Circassia Pharmaceuticals' pipeline has suffered its first notable post-IPO setback. The British biotech's ragweed allergy drug failed to live up to expectations in a Phase IIb trial, prompting the company to dig deeper into the data in search of a path forward for the candidate.

First, the bad news. The drug, Ragweed-SPIRE, failed to generate statistically significant improvements in nasal and non-nasal symptoms across the 280 people with ragweed allergy who were enrolled in the study. Circassia's stock dipped 6% following the news, which is the first setback for the company's pipeline since it pulled off a record-busting $332 million IPO on the London Stock Exchange earlier this year. Circassia is now working to salvage something from the trial.

The company talked up a few promising avenues for further investigation when it broke the news to investors. All of the doses showed signs of efficacy, but the effect was most pronounced in the 70 patients who received the biggest blast of the drug. Circassia has previously trialled Ragweed-SPIRE at a higher dose and is considering returning to these levels in pursuit of a stronger response. The firm is also trying to pick apart the role an unexpectedly strong placebo response had on the outcome.

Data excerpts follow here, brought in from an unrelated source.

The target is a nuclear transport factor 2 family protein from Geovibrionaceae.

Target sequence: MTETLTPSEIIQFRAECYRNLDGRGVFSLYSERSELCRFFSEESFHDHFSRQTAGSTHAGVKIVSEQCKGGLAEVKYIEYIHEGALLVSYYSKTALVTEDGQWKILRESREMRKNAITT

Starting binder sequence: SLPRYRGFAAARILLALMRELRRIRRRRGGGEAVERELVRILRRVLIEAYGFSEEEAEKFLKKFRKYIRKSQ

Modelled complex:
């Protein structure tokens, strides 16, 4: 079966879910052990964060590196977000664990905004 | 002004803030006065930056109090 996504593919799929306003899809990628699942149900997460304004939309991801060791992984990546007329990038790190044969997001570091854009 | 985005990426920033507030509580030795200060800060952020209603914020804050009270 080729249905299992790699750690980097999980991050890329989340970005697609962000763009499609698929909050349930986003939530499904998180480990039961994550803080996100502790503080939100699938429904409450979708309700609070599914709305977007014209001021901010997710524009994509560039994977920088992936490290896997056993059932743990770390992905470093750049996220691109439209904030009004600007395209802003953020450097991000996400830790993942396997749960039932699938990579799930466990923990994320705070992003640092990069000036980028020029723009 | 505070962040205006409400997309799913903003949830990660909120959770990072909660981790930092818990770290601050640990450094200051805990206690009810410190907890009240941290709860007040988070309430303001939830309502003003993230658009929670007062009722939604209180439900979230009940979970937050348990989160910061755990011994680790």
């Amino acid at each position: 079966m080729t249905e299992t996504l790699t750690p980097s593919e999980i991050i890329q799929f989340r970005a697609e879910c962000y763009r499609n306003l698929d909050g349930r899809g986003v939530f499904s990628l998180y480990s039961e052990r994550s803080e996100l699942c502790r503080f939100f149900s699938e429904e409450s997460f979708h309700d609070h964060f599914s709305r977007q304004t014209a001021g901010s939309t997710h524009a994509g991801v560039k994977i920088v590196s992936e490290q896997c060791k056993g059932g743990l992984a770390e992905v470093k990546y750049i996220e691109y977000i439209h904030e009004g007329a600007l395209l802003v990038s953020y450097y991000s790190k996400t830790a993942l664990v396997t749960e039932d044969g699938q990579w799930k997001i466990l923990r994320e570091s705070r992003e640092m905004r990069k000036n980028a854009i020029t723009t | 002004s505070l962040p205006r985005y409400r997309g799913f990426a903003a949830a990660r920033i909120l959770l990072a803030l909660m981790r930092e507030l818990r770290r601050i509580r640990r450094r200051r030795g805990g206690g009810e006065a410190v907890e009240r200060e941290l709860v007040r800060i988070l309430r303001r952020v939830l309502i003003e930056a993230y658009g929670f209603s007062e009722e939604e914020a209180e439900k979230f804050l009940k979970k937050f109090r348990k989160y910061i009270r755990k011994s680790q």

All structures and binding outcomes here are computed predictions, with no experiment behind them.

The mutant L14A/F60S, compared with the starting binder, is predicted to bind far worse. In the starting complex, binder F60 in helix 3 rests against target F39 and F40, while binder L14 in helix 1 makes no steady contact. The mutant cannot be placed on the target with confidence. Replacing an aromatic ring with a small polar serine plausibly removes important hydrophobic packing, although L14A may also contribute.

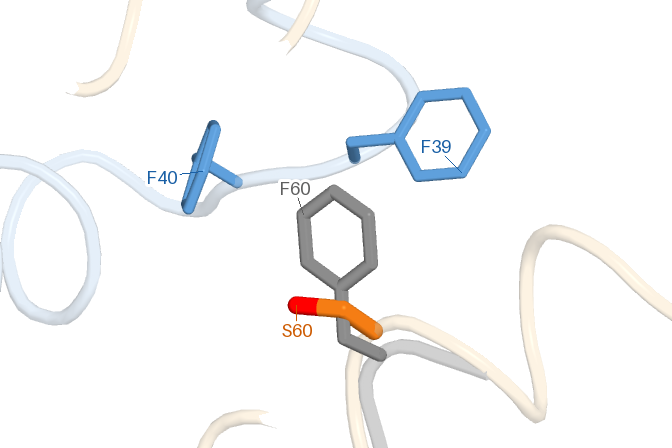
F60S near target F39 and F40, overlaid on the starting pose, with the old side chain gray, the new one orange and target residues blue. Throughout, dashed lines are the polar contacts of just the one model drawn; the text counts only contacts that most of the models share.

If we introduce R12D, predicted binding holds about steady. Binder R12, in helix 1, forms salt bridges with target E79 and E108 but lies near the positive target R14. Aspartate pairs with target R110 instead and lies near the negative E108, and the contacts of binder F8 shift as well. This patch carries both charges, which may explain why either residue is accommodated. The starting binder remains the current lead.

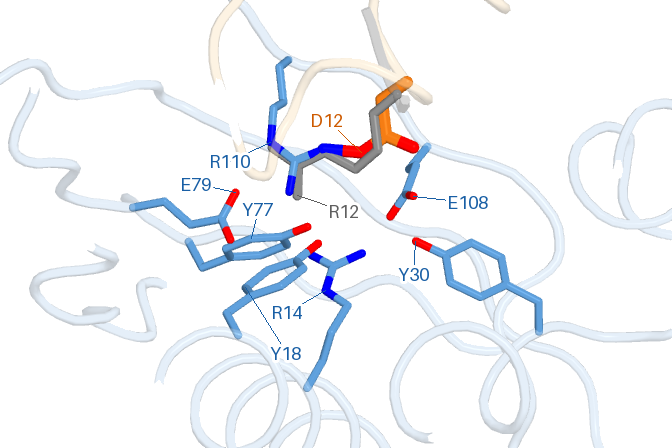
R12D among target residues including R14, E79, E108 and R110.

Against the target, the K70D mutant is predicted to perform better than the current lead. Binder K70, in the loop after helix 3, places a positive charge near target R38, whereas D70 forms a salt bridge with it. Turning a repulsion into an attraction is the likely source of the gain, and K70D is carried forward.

Circassia's ability to find an effective dose and clinical trial design for Ragweed-SPIRE is critical to the future of the drug, but is less important to the company as a whole. Peel Hunt analyst Paul Cuddon said Ragweed-SPIRE is a long shot compared to other drugs in Circassia's pipeline, Reuters reports, and accounts for just 6% of its risk-adjusted value. More is resting on the company's treatments for cat, house dust mite and grass allergies, all of which are in mid- to late-phase trials.